--- START ---
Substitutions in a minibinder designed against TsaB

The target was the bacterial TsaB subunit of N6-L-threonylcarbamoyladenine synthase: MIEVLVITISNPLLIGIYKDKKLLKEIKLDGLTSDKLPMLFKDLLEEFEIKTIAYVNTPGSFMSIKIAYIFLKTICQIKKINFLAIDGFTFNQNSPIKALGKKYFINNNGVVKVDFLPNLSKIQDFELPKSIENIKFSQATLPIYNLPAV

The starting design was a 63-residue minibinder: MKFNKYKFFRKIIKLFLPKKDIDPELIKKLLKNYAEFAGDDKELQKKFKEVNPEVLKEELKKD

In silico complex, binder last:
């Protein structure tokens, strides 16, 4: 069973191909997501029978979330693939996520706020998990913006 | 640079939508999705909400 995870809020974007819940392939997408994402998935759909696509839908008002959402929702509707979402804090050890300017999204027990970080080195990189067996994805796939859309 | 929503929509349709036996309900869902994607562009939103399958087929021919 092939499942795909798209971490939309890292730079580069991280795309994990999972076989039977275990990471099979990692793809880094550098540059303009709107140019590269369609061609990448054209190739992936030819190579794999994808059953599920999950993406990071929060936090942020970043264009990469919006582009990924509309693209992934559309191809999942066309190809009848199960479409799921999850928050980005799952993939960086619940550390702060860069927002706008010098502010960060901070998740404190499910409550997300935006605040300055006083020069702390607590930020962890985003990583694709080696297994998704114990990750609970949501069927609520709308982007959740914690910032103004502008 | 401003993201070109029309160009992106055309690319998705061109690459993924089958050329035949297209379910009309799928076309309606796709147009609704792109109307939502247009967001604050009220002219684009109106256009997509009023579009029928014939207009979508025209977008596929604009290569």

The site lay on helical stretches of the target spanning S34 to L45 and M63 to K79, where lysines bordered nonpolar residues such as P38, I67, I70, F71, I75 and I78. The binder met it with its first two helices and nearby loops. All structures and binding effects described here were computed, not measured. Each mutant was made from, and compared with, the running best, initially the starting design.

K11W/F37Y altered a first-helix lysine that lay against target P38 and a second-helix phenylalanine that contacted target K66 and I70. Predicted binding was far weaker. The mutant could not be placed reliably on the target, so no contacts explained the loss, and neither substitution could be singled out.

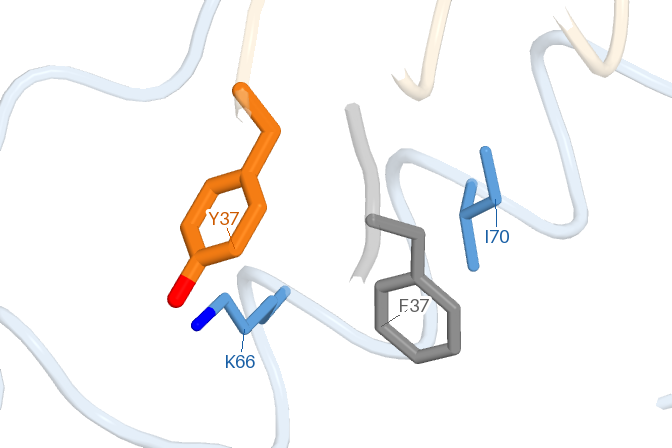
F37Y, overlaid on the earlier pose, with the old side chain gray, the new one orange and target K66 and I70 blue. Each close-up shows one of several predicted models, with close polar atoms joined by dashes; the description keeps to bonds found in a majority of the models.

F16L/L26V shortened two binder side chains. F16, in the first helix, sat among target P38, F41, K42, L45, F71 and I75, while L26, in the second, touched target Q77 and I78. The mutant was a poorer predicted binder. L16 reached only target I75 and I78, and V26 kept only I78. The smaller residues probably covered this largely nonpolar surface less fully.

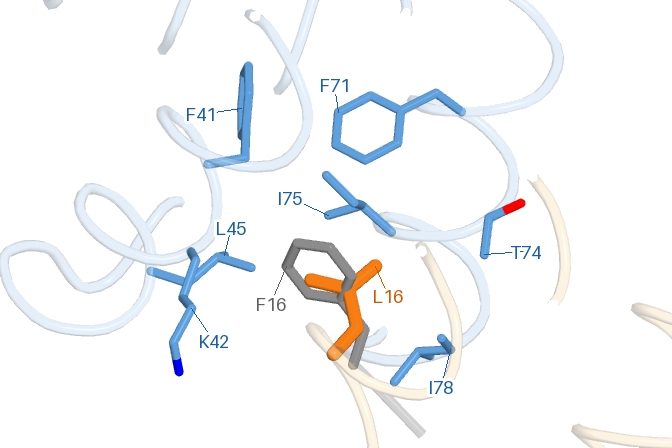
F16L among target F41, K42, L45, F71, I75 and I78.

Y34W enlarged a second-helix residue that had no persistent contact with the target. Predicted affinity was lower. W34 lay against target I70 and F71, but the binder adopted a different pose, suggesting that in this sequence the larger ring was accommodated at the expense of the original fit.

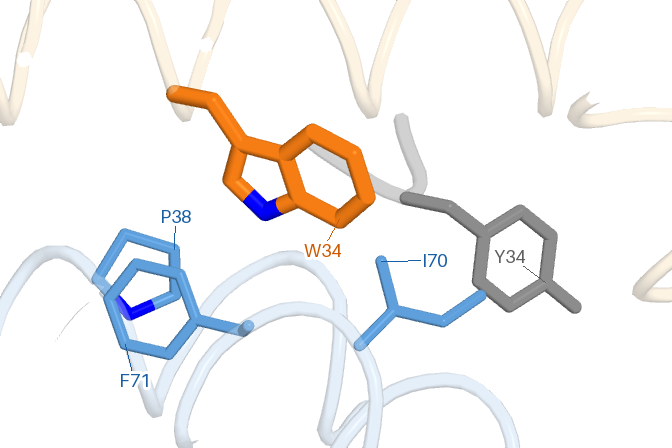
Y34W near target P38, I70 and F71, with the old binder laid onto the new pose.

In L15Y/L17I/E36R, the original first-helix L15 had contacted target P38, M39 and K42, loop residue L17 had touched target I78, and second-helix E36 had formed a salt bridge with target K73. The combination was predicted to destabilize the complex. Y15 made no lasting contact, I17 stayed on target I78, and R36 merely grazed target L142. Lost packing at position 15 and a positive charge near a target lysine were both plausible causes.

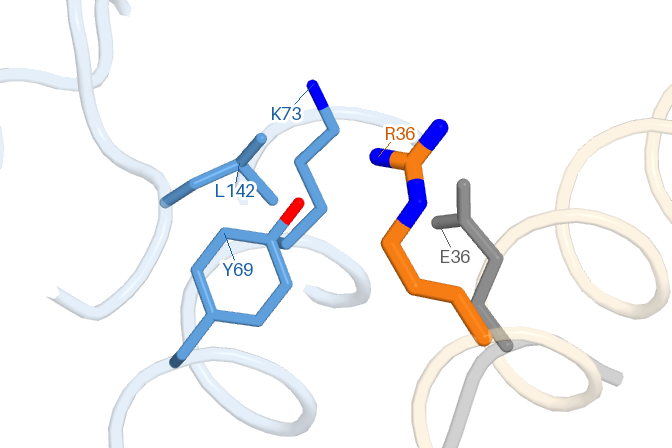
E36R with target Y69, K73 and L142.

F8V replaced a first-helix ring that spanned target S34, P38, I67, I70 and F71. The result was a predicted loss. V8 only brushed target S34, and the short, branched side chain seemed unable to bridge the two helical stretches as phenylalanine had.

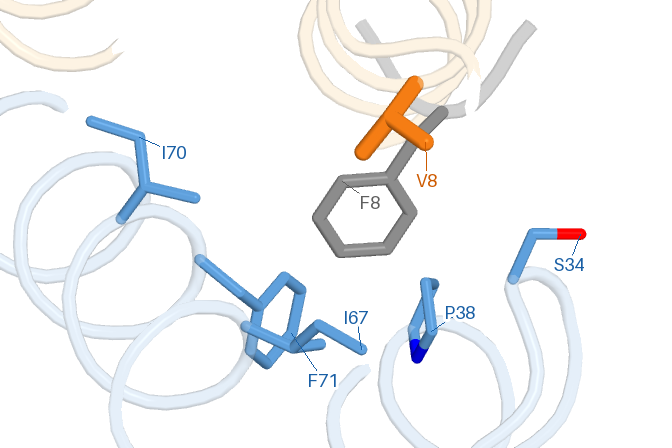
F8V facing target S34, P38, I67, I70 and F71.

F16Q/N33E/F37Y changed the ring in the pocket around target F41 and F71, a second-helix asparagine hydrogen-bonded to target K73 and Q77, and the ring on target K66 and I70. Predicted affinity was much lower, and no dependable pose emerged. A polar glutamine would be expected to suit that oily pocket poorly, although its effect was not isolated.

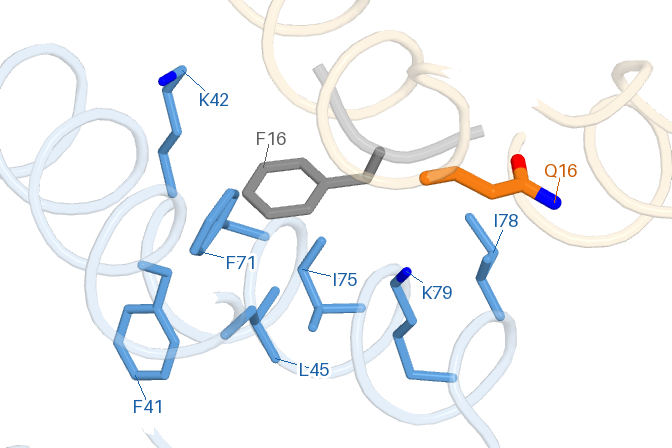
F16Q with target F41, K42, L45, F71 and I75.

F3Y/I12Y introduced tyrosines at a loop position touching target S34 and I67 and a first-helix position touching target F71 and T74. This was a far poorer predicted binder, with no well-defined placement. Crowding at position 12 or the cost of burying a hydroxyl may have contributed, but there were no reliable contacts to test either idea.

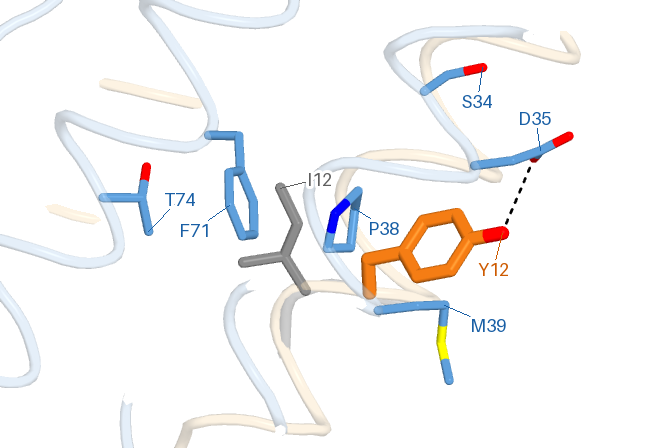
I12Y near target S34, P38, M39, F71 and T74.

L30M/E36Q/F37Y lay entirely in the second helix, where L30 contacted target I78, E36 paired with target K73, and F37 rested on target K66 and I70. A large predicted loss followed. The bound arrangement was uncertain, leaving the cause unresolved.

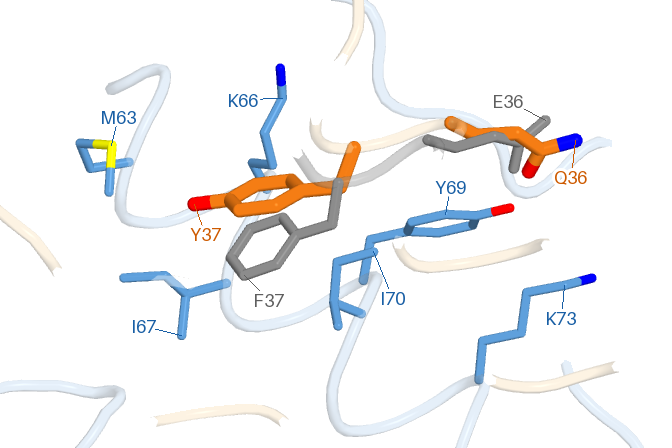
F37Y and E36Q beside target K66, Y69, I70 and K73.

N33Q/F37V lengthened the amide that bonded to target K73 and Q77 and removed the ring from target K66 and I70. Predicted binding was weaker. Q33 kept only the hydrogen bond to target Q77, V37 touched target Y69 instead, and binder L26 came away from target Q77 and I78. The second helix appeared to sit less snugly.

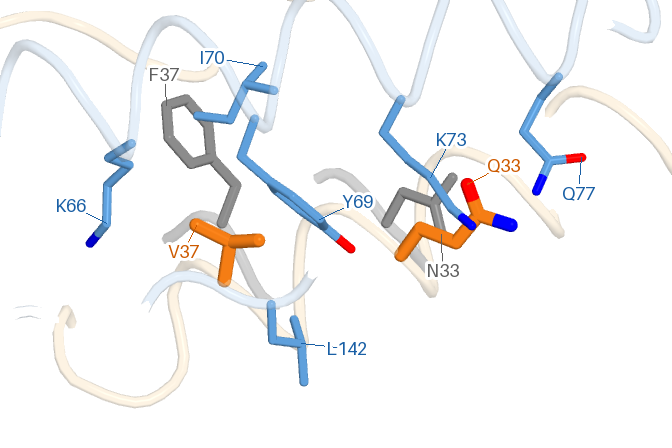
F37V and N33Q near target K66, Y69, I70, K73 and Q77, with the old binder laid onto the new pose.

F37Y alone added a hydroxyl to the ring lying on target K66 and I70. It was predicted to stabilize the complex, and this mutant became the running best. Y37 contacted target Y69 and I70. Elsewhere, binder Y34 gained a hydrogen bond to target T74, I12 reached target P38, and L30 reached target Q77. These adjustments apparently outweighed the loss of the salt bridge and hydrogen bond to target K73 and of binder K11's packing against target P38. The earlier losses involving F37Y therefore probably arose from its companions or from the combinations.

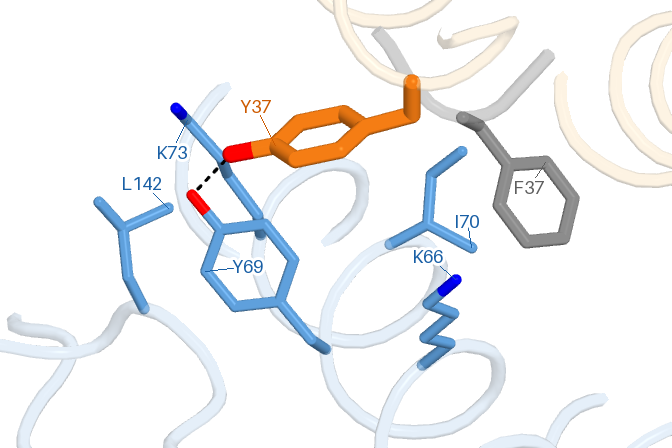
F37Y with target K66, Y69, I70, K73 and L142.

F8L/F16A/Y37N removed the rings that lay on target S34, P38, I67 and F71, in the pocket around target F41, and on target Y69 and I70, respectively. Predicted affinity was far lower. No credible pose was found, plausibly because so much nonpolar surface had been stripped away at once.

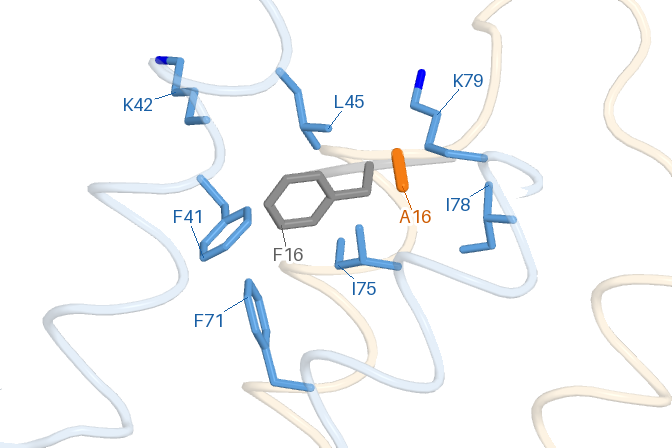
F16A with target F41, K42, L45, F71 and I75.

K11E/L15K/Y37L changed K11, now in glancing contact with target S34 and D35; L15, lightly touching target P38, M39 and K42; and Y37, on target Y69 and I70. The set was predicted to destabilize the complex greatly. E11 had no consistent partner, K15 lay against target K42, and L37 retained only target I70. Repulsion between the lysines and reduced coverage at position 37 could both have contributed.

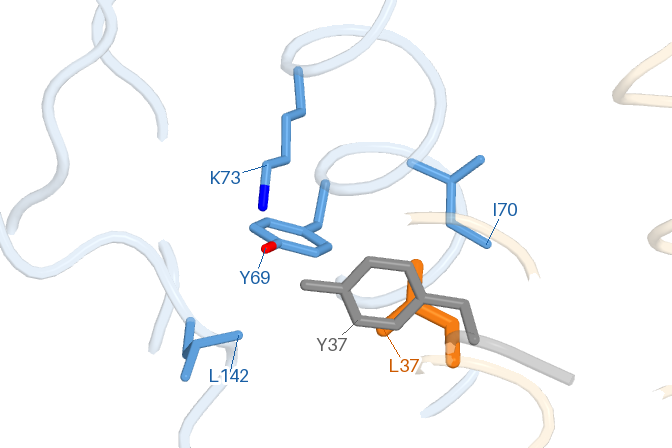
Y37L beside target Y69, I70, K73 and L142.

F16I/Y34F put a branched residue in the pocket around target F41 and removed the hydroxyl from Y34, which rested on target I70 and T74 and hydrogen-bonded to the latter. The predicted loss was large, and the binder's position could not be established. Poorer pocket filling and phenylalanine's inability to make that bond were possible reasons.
--- END ---
§ AIM OF THE TASK
Pictures do not belong in the copy. Please reproduce the entries above exactly otherwise.

§ TASK RESPONSE
Substitutions in a minibinder designed against TsaB

The target was the bacterial TsaB subunit of N6-L-threonylcarbamoyladenine synthase: MIEVLVITISNPLLIGIYKDKKLLKEIKLDGLTSDKLPMLFKDLLEEFEIKTIAYVNTPGSFMSIKIAYIFLKTICQIKKINFLAIDGFTFNQNSPIKALGKKYFINNNGVVKVDFLPNLSKIQDFELPKSIENIKFSQATLPIYNLPAV

The starting design was a 63-residue minibinder: MKFNKYKFFRKIIKLFLPKKDIDPELIKKLLKNYAEFAGDDKELQKKFKEVNPEVLKEELKKD

In silico complex, binder last:
């Protein structure tokens, strides 16, 4: 069973191909997501029978979330693939996520706020998990913006 | 640079939508999705909400 995870809020974007819940392939997408994402998935759909696509839908008002959402929702509707979402804090050890300017999204027990970080080195990189067996994805796939859309 | 929503929509349709036996309900869902994607562009939103399958087929021919 092939499942795909798209971490939309890292730079580069991280795309994990999972076989039977275990990471099979990692793809880094550098540059303009709107140019590269369609061609990448054209190739992936030819190579794999994808059953599920999950993406990071929060936090942020970043264009990469919006582009990924509309693209992934559309191809999942066309190809009848199960479409799921999850928050980005799952993939960086619940550390702060860069927002706008010098502010960060901070998740404190499910409550997300935006605040300055006083020069702390607590930020962890985003990583694709080696297994998704114990990750609970949501069927609520709308982007959740914690910032103004502008 | 401003993201070109029309160009992106055309690319998705061109690459993924089958050329035949297209379910009309799928076309309606796709147009609704792109109307939502247009967001604050009220002219684009109106256009997509009023579009029928014939207009979508025209977008596929604009290569």

The site lay on helical stretches of the target spanning S34 to L45 and M63 to K79, where lysines bordered nonpolar residues such as P38, I67, I70, F71, I75 and I78. The binder met it with its first two helices and nearby loops. All structures and binding effects described here were computed, not measured. Each mutant was made from, and compared with, the running best, initially the starting design.

K11W/F37Y altered a first-helix lysine that lay against target P38 and a second-helix phenylalanine that contacted target K66 and I70. Predicted binding was far weaker. The mutant could not be placed reliably on the target, so no contacts explained the loss, and neither substitution could be singled out.

F37Y, overlaid on the earlier pose, with the old side chain gray, the new one orange and target K66 and I70 blue. Each close-up shows one of several predicted models, with close polar atoms joined by dashes; the description keeps to bonds found in a majority of the models.

F16L/L26V shortened two binder side chains. F16, in the first helix, sat among target P38, F41, K42, L45, F71 and I75, while L26, in the second, touched target Q77 and I78. The mutant was a poorer predicted binder. L16 reached only target I75 and I78, and V26 kept only I78. The smaller residues probably covered this largely nonpolar surface less fully.

F16L among target F41, K42, L45, F71, I75 and I78.

Y34W enlarged a second-helix residue that had no persistent contact with the target. Predicted affinity was lower. W34 lay against target I70 and F71, but the binder adopted a different pose, suggesting that in this sequence the larger ring was accommodated at the expense of the original fit.

Y34W near target P38, I70 and F71, with the old binder laid onto the new pose.

In L15Y/L17I/E36R, the original first-helix L15 had contacted target P38, M39 and K42, loop residue L17 had touched target I78, and second-helix E36 had formed a salt bridge with target K73. The combination was predicted to destabilize the complex. Y15 made no lasting contact, I17 stayed on target I78, and R36 merely grazed target L142. Lost packing at position 15 and a positive charge near a target lysine were both plausible causes.

E36R with target Y69, K73 and L142.

F8V replaced a first-helix ring that spanned target S34, P38, I67, I70 and F71. The result was a predicted loss. V8 only brushed target S34, and the short, branched side chain seemed unable to bridge the two helical stretches as phenylalanine had.

F8V facing target S34, P38, I67, I70 and F71.

F16Q/N33E/F37Y changed the ring in the pocket around target F41 and F71, a second-helix asparagine hydrogen-bonded to target K73 and Q77, and the ring on target K66 and I70. Predicted affinity was much lower, and no dependable pose emerged. A polar glutamine would be expected to suit that oily pocket poorly, although its effect was not isolated.

F16Q with target F41, K42, L45, F71 and I75.

F3Y/I12Y introduced tyrosines at a loop position touching target S34 and I67 and a first-helix position touching target F71 and T74. This was a far poorer predicted binder, with no well-defined placement. Crowding at position 12 or the cost of burying a hydroxyl may have contributed, but there were no reliable contacts to test either idea.

I12Y near target S34, P38, M39, F71 and T74.

L30M/E36Q/F37Y lay entirely in the second helix, where L30 contacted target I78, E36 paired with target K73, and F37 rested on target K66 and I70. A large predicted loss followed. The bound arrangement was uncertain, leaving the cause unresolved.

F37Y and E36Q beside target K66, Y69, I70 and K73.

N33Q/F37V lengthened the amide that bonded to target K73 and Q77 and removed the ring from target K66 and I70. Predicted binding was weaker. Q33 kept only the hydrogen bond to target Q77, V37 touched target Y69 instead, and binder L26 came away from target Q77 and I78. The second helix appeared to sit less snugly.

F37V and N33Q near target K66, Y69, I70, K73 and Q77, with the old binder laid onto the new pose.

F37Y alone added a hydroxyl to the ring lying on target K66 and I70. It was predicted to stabilize the complex, and this mutant became the running best. Y37 contacted target Y69 and I70. Elsewhere, binder Y34 gained a hydrogen bond to target T74, I12 reached target P38, and L30 reached target Q77. These adjustments apparently outweighed the loss of the salt bridge and hydrogen bond to target K73 and of binder K11's packing against target P38. The earlier losses involving F37Y therefore probably arose from its companions or from the combinations.

F37Y with target K66, Y69, I70, K73 and L142.

F8L/F16A/Y37N removed the rings that lay on target S34, P38, I67 and F71, in the pocket around target F41, and on target Y69 and I70, respectively. Predicted affinity was far lower. No credible pose was found, plausibly because so much nonpolar surface had been stripped away at once.

F16A with target F41, K42, L45, F71 and I75.

K11E/L15K/Y37L changed K11, now in glancing contact with target S34 and D35; L15, lightly touching target P38, M39 and K42; and Y37, on target Y69 and I70. The set was predicted to destabilize the complex greatly. E11 had no consistent partner, K15 lay against target K42, and L37 retained only target I70. Repulsion between the lysines and reduced coverage at position 37 could both have contributed.

Y37L beside target Y69, I70, K73 and L142.

F16I/Y34F put a branched residue in the pocket around target F41 and removed the hydroxyl from Y34, which rested on target I70 and T74 and hydrogen-bonded to the latter. The predicted loss was large, and the binder's position could not be established. Poorer pocket filling and phenylalanine's inability to make that bond were possible reasons.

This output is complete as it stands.